Saturday 12 August 2023

logic?

 

I was recently visiting a friend (yes, I have one), and she asked about my headcovering habit. I mentioned 1 Corinthians 11 as being the “proof text” and she promptly opened up her giant KJV coffee table Bible and started right in. Good for her!

I don’t know if she was trying to change my mind or just explaining her views, but she exegeted the first couple of verses (3-5), saying that if a man “covers” Christ and tries to go to the Father without going through Jesus, he dishonours Jesus. OK, I’ll buy that. So, she continued, if you take that and apply it the same way to the next verse, if a woman doesn’t “cover” her head/husband and go to Christ herself, she dishonours her head. She stopped there and “clapped to” the book, as Howard Pyle used to say.

So, it makes sense. It would “dis-honour” (give the wrong honour to) Bob if I had to filter my prayers through him. I don’t know if I’d ever heard it put that way, but it resonates as a spiritual truth, and we left the conversation there.

However, even though my friend acknowledges that the covering is a separate item from the hair, she’s apparently happy to think of it as a purely spiritual/attitude “item.” I get it, I think. A lot of people sing “Standing on the Promises” while sitting, after all.

But…

There in the second half of 1 Corinthians 11 is the discourse on communion. A physical item is presented as a symbol of spiritual truth.

The point of communion is that without Jesus’ sacrifice we are separated from God; that His spirit fills us, and that we participate in His death and His holiness by “consuming” His “flesh and blood.” We don’t eat it because we are hungry. It’s a symbol. But I’m willing to bet that my friend participates in the physical symbol of communion, as well as the spiritual side of it.

So, what am I saying? In this single chapter, we are presented with two spiritual truths represented by physical symbols. Wouldn’t logic compel us to treat both in the same manner? Maybe it’s my brain type, but I don’t see the difference. I once heard a sermon – I think it was Alistair Begg – on the headcovering. He went through the chapter verse by verse, proving that the covering was a physical thing separate from the hair, and that it was certainly a Christian practice (not a Jewish or Corinthian one). All the way through I was silently cheering at his plain factual way of dealing with it, until the very end, where he asked if the women of his congregation ought to do this, and answered “of course not – it has no cultural significance today.” What?! Does eating a stale cracker and drinking a thimbleful of lukewarm grape juice have cultural significance? Or baptism, for that matter. No one outside of the Church would do any of these things, or understand why we do them. But that’s not why we do them! And again, where’s the consistency, when you pick some symbols to keep – not because of their scriptural or cultural significance, but because of your personal familiarity with it – and discard others?

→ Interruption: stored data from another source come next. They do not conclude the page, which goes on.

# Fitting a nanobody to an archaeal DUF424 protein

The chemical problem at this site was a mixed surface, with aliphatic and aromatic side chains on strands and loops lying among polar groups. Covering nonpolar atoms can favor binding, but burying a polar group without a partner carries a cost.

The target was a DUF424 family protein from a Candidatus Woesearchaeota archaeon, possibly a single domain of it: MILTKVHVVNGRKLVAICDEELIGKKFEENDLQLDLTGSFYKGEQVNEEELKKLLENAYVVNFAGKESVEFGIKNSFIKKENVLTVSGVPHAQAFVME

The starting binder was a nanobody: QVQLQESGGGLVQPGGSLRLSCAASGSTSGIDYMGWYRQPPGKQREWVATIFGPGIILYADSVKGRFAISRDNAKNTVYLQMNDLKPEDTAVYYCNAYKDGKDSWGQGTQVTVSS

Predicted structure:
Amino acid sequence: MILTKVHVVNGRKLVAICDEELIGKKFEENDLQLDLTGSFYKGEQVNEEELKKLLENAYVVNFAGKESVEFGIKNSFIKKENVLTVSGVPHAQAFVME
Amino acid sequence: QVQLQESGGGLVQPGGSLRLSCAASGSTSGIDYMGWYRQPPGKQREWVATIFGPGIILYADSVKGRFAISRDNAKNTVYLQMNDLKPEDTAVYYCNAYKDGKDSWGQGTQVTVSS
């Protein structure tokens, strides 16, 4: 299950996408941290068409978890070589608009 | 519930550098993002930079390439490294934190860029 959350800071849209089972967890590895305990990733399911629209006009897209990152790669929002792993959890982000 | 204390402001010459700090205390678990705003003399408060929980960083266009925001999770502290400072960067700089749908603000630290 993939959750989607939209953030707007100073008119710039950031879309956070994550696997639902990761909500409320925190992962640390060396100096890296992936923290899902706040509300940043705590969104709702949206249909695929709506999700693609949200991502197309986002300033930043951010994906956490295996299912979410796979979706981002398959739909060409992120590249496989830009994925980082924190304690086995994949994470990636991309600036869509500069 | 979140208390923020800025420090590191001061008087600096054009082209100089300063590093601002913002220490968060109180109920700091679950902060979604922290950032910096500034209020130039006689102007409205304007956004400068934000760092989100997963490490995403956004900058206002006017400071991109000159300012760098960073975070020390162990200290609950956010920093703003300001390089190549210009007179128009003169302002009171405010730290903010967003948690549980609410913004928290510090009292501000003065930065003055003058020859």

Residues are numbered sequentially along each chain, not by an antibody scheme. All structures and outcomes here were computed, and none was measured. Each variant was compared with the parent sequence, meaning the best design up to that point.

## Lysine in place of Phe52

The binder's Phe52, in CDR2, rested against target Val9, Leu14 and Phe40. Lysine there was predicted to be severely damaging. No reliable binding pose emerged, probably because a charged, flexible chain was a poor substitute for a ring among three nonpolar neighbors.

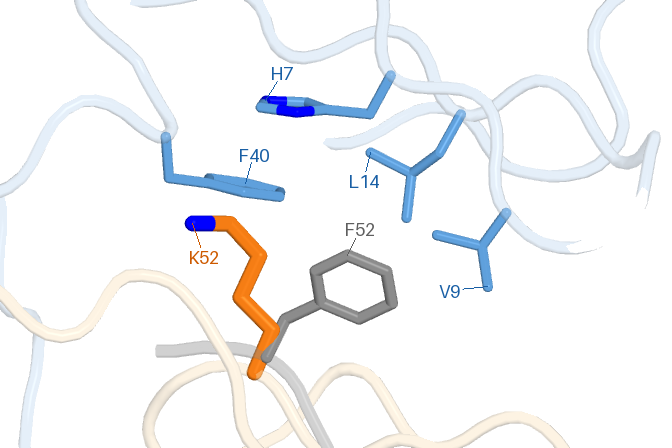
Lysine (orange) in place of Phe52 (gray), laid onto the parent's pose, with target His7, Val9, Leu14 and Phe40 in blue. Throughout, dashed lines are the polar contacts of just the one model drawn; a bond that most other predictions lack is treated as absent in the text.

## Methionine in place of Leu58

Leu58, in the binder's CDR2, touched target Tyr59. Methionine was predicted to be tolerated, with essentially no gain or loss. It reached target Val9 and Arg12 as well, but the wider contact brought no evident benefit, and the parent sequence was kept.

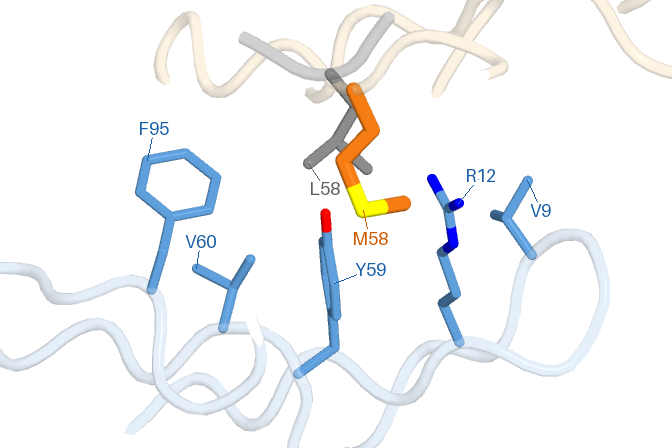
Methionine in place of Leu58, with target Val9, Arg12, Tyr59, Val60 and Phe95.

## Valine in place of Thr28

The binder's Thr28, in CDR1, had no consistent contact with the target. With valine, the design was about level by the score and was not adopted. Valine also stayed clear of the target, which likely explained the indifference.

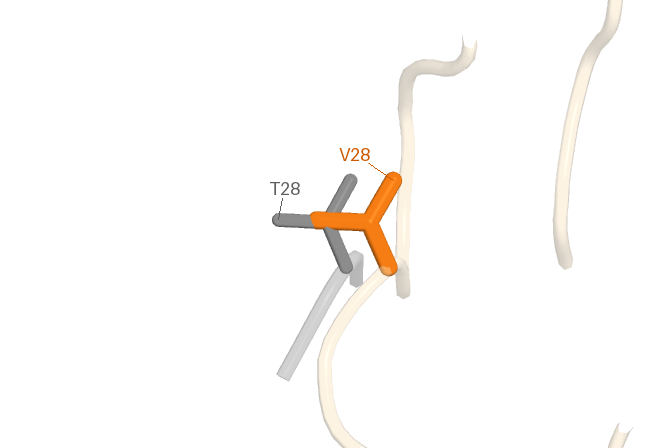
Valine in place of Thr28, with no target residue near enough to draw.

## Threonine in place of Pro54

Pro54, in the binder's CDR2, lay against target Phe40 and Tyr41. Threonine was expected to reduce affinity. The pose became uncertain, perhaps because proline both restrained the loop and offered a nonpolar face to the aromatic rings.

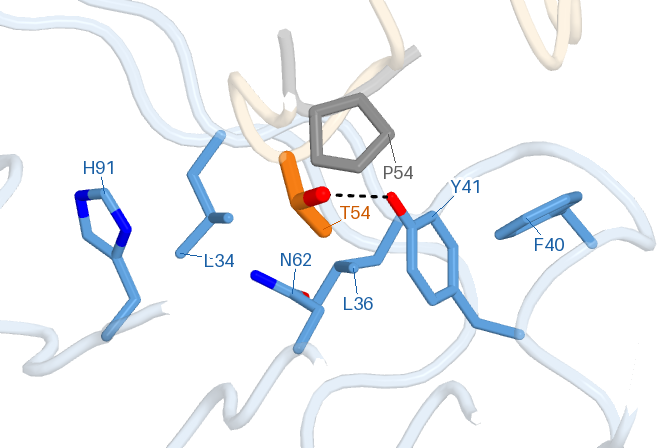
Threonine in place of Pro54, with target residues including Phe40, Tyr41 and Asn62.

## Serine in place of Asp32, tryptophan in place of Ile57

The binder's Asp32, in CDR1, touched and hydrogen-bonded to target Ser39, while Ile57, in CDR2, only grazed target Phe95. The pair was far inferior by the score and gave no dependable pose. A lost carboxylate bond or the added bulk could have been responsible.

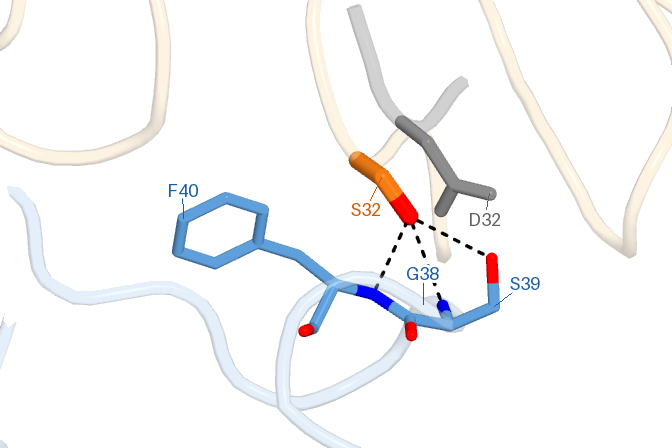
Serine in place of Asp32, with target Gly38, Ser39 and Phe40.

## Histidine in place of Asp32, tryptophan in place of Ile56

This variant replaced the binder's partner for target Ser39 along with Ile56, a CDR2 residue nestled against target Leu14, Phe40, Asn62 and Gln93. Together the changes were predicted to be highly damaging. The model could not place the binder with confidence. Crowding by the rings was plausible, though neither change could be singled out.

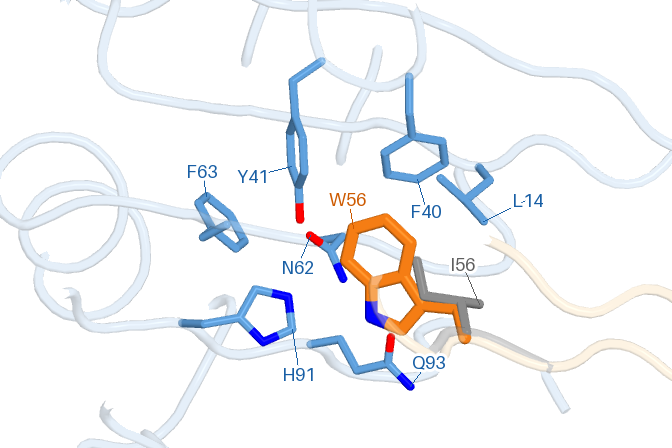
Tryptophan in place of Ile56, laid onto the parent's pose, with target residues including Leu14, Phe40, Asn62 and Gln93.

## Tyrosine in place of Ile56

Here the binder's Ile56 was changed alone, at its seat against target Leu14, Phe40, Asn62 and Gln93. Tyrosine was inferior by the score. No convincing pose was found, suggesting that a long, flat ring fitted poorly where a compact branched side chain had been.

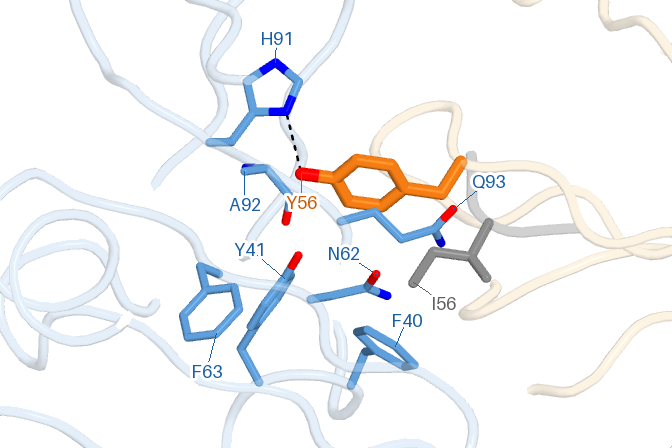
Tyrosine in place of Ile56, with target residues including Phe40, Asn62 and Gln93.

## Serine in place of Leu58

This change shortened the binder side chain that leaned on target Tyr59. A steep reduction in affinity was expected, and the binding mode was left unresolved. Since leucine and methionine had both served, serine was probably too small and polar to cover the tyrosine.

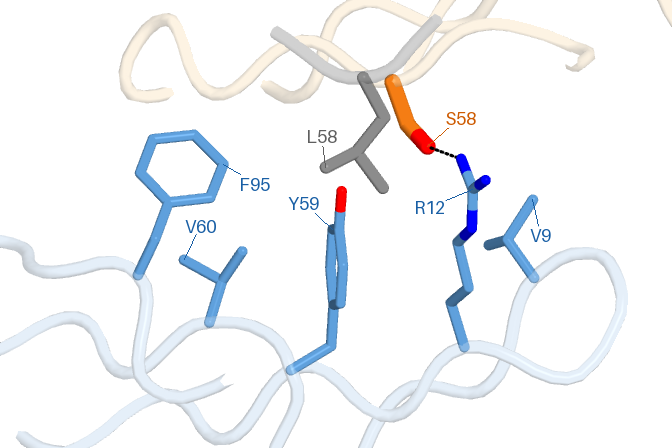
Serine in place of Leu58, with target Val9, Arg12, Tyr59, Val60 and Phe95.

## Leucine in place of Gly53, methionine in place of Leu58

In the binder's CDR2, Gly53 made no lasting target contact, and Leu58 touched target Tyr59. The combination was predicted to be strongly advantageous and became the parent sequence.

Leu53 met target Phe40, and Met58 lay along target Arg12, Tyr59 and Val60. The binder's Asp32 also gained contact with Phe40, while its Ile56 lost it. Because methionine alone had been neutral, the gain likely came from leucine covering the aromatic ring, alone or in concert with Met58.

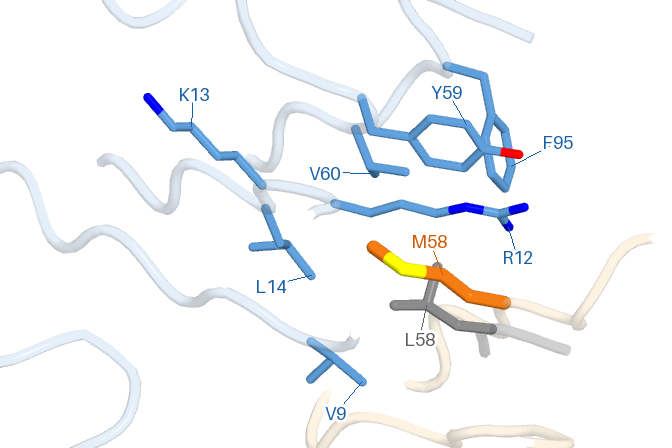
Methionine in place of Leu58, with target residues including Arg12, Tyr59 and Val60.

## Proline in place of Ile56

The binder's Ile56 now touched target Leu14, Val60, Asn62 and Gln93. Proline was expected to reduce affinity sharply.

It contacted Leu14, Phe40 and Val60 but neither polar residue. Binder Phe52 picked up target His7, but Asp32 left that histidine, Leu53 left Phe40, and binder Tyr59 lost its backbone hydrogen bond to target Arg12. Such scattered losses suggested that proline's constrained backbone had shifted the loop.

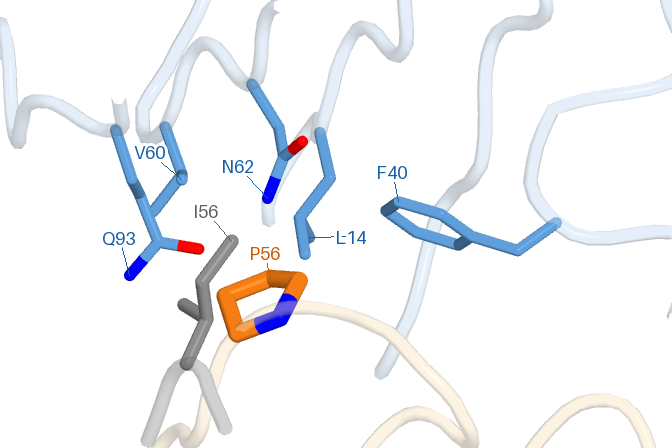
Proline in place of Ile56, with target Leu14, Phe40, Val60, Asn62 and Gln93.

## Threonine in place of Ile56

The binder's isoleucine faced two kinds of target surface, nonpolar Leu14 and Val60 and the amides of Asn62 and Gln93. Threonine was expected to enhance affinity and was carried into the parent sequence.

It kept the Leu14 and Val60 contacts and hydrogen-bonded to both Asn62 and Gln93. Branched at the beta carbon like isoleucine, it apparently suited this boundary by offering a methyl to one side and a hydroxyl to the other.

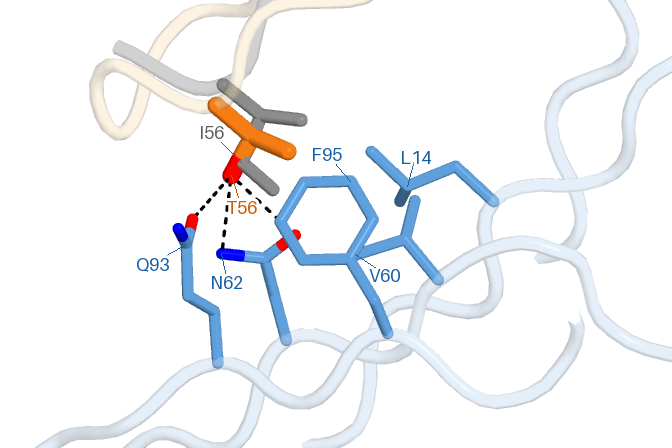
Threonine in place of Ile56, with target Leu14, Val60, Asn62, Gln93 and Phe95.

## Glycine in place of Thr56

Disclaimer: I don’t think headcovering is a salvation issue. For that matter (and I realize this wouldn’t fly with a great many churches), I don’t think communion or even baptism is – strictly speaking – a salvation issue (see the thief on the cross). Salvation comes by grace through faith in Jesus. Period. Obedience FOLLOWS (and sometimes precedes) salvation, but it doesn’t bring or cause it.

So, again, what’s the difference? The same Spirit, through the same author, says, “Let her be covered” and “take, eat.”